Carrying the casket out was surreal, I kept having to remind myself that Grandpa was in there because it seemed like a cruel joke. It seemed like there was no way that Grandpa was really in that plain wooden box with the jewish star chiseled into the top…and without seeing him all I could do was tell myself that it was him, he was in there, that this was real life and not some dream. The drive to the cemetery was long and drawn out, the service at the graveside reminded me of dad once again. When it was all over I was so relieved. I needed to walk away, to put space between myself and the deaths that were following me around, nipping at my heels.

Every day is getting better. Every day I feel like I’m inching closer to “normal”, and to acceptance. I still get sad. I still have moments where I can’t believe that he is gone, where the his death and funeral seem like a bad dream. So I apologize if I talk about this from time to time, I still need to process. Generally this blog is dedicated to the living, to the happy things in life, but sometimes it has to also be where I process the sad realities that accompany life. And so, we move forward.

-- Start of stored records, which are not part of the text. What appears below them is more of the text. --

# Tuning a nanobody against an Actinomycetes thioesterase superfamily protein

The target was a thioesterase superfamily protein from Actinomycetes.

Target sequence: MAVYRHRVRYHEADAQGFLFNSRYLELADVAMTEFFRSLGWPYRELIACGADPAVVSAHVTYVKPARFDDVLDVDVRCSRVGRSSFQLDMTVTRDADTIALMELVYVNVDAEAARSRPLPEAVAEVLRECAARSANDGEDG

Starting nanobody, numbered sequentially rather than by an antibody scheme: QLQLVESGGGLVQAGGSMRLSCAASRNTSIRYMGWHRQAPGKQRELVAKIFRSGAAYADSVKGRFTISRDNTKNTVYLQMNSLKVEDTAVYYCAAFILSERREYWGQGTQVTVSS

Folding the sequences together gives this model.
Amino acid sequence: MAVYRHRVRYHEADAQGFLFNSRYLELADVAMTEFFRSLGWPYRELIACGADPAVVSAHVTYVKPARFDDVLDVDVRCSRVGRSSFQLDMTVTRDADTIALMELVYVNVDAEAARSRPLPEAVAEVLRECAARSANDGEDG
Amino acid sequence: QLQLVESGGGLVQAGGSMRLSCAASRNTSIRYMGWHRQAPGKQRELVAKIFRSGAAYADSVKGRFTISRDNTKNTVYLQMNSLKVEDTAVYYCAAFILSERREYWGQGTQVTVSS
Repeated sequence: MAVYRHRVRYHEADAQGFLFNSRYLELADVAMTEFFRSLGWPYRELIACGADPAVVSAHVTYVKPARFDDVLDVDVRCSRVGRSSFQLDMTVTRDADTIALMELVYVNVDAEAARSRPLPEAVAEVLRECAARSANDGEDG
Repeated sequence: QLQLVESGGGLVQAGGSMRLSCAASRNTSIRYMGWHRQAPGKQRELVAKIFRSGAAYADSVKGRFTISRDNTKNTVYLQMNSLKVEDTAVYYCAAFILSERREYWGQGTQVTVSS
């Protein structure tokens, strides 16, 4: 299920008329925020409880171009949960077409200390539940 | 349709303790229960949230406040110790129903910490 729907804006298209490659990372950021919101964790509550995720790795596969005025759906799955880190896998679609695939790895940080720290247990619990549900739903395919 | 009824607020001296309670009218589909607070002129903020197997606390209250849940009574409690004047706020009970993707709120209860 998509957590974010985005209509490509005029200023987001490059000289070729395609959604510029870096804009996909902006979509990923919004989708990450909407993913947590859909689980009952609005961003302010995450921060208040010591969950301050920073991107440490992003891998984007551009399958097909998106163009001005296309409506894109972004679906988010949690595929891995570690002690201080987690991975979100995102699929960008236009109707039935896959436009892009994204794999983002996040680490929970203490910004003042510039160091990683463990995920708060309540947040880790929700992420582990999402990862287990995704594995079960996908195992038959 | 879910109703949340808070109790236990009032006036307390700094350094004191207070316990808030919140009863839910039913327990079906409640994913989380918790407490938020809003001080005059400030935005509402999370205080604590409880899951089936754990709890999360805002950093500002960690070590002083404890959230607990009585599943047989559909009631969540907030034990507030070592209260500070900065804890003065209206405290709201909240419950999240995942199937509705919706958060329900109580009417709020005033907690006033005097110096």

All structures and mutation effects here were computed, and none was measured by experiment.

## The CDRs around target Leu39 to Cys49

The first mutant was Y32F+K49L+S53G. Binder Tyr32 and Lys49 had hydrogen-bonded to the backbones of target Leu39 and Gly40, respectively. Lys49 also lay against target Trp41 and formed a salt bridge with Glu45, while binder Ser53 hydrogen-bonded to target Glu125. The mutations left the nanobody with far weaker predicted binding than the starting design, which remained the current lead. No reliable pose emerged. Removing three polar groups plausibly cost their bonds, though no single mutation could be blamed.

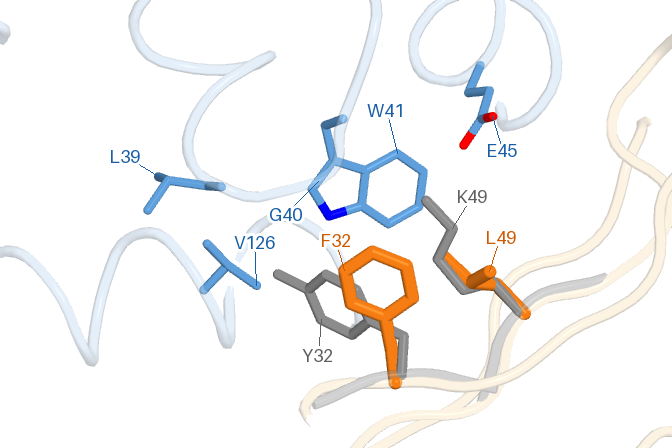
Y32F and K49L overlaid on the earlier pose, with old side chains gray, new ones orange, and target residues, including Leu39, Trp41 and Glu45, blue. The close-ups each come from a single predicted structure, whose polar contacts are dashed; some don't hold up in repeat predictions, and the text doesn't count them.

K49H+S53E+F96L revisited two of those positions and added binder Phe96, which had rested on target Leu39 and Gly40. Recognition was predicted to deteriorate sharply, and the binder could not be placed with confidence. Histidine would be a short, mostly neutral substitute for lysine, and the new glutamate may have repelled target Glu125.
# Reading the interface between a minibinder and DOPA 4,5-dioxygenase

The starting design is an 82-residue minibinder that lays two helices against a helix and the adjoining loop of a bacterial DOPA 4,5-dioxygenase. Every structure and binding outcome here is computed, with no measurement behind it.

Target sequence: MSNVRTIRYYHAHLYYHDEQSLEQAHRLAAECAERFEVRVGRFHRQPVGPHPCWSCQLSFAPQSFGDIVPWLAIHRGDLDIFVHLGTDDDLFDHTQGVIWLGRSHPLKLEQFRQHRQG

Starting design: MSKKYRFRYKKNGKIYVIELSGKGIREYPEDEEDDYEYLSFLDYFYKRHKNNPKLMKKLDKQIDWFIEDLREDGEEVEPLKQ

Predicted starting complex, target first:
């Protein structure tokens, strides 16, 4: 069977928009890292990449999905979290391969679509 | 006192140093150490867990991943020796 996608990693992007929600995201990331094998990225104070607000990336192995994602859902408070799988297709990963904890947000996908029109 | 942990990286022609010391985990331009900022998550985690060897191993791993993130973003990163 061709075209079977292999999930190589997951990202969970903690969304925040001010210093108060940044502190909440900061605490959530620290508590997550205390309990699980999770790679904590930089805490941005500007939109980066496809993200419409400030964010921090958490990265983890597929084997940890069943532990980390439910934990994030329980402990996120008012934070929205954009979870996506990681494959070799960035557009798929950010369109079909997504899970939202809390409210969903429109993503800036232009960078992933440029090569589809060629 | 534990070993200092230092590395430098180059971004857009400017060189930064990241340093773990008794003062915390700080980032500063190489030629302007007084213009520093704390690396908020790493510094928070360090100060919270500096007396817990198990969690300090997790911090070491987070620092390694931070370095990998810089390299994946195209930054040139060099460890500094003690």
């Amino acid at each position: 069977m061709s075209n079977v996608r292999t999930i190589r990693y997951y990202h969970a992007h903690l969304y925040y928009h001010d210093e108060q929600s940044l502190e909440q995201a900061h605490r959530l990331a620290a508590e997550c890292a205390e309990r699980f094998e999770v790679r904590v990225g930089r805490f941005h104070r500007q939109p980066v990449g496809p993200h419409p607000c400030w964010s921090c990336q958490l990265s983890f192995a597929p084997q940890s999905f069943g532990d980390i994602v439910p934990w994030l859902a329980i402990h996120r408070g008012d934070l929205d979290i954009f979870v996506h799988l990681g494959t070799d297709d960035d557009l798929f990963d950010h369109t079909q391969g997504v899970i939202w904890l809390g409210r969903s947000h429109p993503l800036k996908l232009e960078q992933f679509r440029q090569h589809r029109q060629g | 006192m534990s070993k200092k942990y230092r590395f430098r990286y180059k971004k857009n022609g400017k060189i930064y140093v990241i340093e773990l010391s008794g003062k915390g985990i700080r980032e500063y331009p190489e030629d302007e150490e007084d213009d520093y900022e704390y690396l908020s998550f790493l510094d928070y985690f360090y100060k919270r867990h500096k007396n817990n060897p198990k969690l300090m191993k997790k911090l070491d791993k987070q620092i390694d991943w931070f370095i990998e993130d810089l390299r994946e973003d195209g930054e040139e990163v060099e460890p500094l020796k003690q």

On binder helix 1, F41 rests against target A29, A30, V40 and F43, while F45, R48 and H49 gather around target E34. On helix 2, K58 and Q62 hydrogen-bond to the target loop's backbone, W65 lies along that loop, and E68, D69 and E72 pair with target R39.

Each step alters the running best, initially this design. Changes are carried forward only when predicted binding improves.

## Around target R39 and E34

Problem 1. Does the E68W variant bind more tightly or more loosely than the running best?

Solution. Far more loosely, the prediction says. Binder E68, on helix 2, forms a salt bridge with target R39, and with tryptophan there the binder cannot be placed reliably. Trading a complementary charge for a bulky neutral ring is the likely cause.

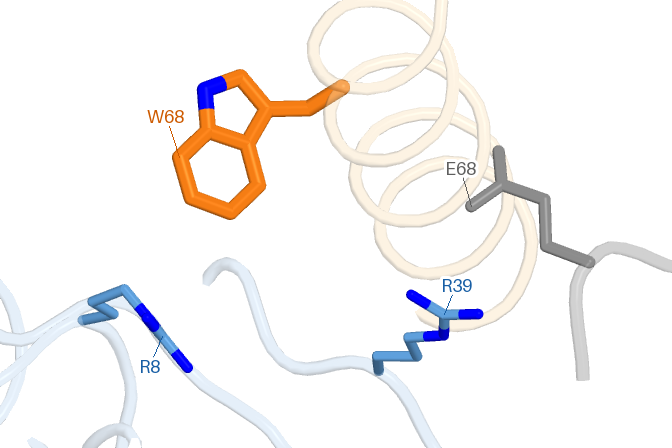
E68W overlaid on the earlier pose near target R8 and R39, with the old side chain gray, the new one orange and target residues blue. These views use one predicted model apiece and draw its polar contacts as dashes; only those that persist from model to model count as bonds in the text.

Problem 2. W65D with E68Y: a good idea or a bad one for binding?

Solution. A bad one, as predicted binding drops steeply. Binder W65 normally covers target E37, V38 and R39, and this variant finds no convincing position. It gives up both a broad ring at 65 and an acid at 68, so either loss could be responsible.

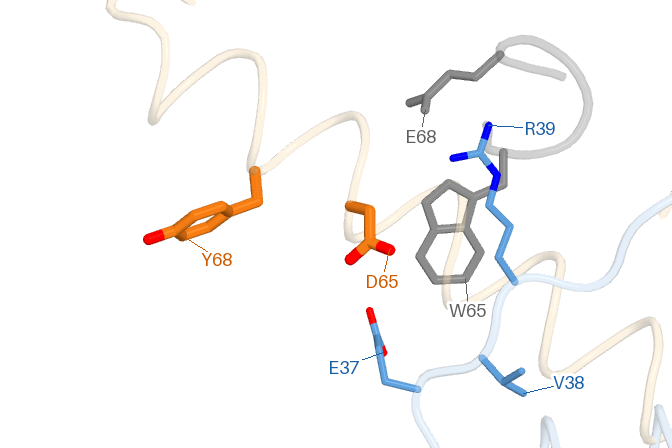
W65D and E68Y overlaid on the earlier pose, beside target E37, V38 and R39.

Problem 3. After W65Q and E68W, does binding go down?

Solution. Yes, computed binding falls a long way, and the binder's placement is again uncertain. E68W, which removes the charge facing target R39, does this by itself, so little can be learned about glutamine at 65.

In case you want to see what I wrote for Grandpa’s funeral:

My grandpa was an amazing man…a man who I am going to miss so very much. Growing up he would come to my school to talk about his life in Germany during the holocaust and I remember that I was always so proud that he was my grandpa, this incredible man who had lived through hell and survived. Grandpa was funny, he always had jokes to tell and stories to regale us with. Some of my favorite memories are of when my dad and I would go to San Francisco and meet grandpa at his office. The three of us would head to Chinatown to eat dim sum…and grandpa would teach me sayings in Chinese. I treasured that special time with him-as a little girl I thought he was going to live forever because Grandpa was tenacious, he consistently defied the odds. He was also an incredible classic pianist. He would sit down at his piano and beautiful music would just pour out. His fingers would fly over the keys, his body would rock with the music. It was glorious and beautiful and if I was lucky I got to sit with him on the piano bench and peck out a few notes along with him. The last time I saw grandpa just a few months ago we talked about his time in China. He told us a story about working in a laundry mat, and taught us a few swear words in Chinese. He laughed. Grandpa always had this sense of solemnity about him but when he laughed his face lit up, even his eyes had this way of crinkling and smiling joyfully. I am incredibly grateful that our daughter, Chloe, got to know her great grandpa. He was blessed with four great grandchildren whom he adored. I have the most precious photos of him holding Chloe’s tiny hand when she was less than a year old, his face lit up with that infectious smile. Grandpa always believed that he would see daddy again one day, and so I hope that they are now together, catching up on all that they have missed over the past years, maybe eating some dim sum and trading jokes or playing piano. I hope that daddy welcomed him home with open arms and that grandpa passed on knowing how loved and treasured he was. We will miss him.